The U.S. Justice Department is investigating problems at the jail, the
full staffing of which requires overtime pay to deputies in Thomas'
agency. The problems include the deaths of about 140 inmates since
2001.

"There shouldn't be any (deaths)," Thomas said during a debate
videotaped for broadcast 8 tonight on KUHT (Channel 8). "But most of
these individuals have recurring problems when they came to the jail.

"This is 1.2 million people coming through this institution and a daily
population of 12,000," the sheriff continued. "We are talking a city
the size of Tomball or Humble or Katy. I challenge you to see how many
people in those cities die a year."

Garcia, a Houston councilman and former police officer, said, "We
shouldn't be talking statistics when it comes to human life.

"The Sheriff's Office has a constitutional mandate to serve, and
effectively treat the people in custody.

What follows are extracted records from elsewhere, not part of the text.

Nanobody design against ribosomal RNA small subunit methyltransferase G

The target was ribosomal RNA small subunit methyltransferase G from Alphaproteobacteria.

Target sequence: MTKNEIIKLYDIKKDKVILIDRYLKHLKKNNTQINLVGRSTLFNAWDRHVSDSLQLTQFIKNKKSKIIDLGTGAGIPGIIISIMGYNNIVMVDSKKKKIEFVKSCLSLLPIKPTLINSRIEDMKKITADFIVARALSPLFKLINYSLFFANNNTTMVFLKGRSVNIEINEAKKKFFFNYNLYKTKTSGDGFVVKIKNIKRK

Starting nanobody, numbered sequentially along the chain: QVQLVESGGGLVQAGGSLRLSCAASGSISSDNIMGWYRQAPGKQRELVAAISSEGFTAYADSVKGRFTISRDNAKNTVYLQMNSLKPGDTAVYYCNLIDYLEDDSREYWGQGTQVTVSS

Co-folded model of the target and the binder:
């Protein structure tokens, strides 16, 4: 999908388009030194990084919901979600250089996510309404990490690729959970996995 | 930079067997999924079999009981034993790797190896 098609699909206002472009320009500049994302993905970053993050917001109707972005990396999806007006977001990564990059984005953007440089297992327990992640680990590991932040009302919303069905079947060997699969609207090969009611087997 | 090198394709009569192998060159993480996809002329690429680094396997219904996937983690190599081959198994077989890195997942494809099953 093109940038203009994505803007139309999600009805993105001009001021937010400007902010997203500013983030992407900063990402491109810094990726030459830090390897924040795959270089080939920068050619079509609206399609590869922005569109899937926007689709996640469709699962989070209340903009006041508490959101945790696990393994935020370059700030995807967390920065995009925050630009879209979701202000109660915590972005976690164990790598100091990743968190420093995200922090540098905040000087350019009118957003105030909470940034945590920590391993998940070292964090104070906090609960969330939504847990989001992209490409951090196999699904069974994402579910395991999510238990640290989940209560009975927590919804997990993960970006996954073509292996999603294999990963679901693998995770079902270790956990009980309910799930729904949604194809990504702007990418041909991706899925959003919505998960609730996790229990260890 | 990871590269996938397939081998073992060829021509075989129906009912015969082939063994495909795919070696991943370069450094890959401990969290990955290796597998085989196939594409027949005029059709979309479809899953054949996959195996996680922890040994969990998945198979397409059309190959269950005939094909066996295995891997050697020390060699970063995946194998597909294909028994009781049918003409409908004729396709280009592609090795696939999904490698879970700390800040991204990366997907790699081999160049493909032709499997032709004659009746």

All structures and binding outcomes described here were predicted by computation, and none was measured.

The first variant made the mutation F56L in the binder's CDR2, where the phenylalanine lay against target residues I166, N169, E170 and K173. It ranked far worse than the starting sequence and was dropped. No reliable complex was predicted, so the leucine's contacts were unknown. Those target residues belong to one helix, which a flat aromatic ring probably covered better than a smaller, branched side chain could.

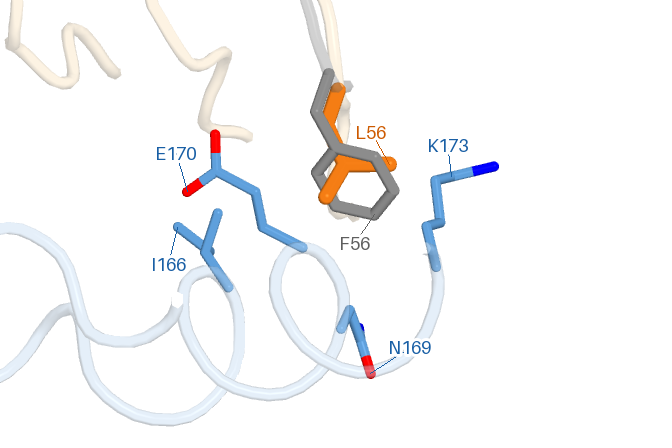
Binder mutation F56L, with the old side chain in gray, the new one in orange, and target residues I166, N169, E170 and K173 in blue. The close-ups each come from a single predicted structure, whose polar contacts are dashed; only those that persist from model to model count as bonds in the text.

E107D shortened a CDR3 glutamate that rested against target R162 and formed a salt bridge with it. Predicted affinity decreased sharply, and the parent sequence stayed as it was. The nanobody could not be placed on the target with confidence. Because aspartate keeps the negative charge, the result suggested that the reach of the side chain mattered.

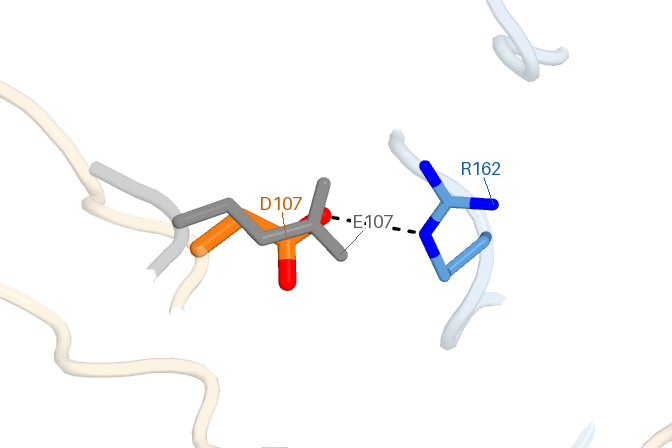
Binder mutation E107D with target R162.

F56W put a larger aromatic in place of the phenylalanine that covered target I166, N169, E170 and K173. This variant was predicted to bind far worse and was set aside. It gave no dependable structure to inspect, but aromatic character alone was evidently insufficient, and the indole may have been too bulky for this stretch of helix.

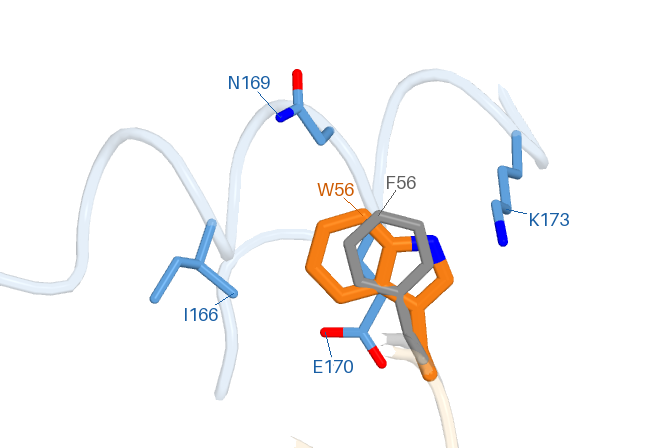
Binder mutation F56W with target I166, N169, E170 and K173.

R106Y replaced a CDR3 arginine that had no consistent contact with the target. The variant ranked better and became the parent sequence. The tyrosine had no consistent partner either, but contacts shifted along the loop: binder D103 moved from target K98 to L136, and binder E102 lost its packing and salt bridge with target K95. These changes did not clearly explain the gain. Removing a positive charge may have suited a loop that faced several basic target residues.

Look into the face of the
parents whose children are in custody and you tell them your kid dies
in the custody of the Harris County Sheriff's Office."

"First of all, it's not children," Thomas retorted.

Garcia said that because the Sheriff's Office keeps inmate medical
records on paper rather than computer, jail physicians may not have
immediate access to such records when ill people end up in the jail as
repeat accused offenders.

"You should have those medical records immediately available and who
knows how that delay could have played into some of these deaths,"
Garcia said.

In addition to the Friday broadcast, the episode of Red White and Blue:
The Great Debate Series will be shown again 5 p.m. Sunday.

Thomas also defended the contract deputy program, saying that the
practice of civic associations paying for deputies to provide extra
patrols of their unincorporated neighborhoods puts more officers on the
streets through overtime pay.

The department filled deputy positions paid for by civic associations
and municipal utility districts, while about a fifth of the 352 regular
patrol slots remained vacant, the Chronicle reported this year.

Garcia said the program is mismanaged: "It should be a true
supplemental program. It shouldn't be the way you do business" with
primary law enforcement.

In the debate about the district attorney's office, Democrat and former
Houston Police Chief C.O. Bradford and Republican former judge Pat
Lykos questioned each other's qualifications.

Lykos, speaking to the local chapter of Women Professionals in
Government, pointed out that Bradford was chief during the HPD crime
lab crisis and the misguided 2002 raid at a Kmart where 273 people were
arrested on trespassing charges that later were dismissed.

Referring to the team of HPD lawyers that Bradford said he supervised,
she said, "If there was 10 lawyers in that office, why didn't they do
something about it?"

Bradford noted that serious flaws in evidence produced by the crime lab
started before he was chief from 1996 to 2003.

"Surely I made some mistakes, as it relates to being chief of police,
in some capacity for seven years there," he said. "But anyone who has
not made a mistake has not made decisions. Because (Lykos) hasn't led a
large organization and she hasn't supervised attorneys, she doesn't
have that type of experience."

The DA's office needs a leader with such experience, he said.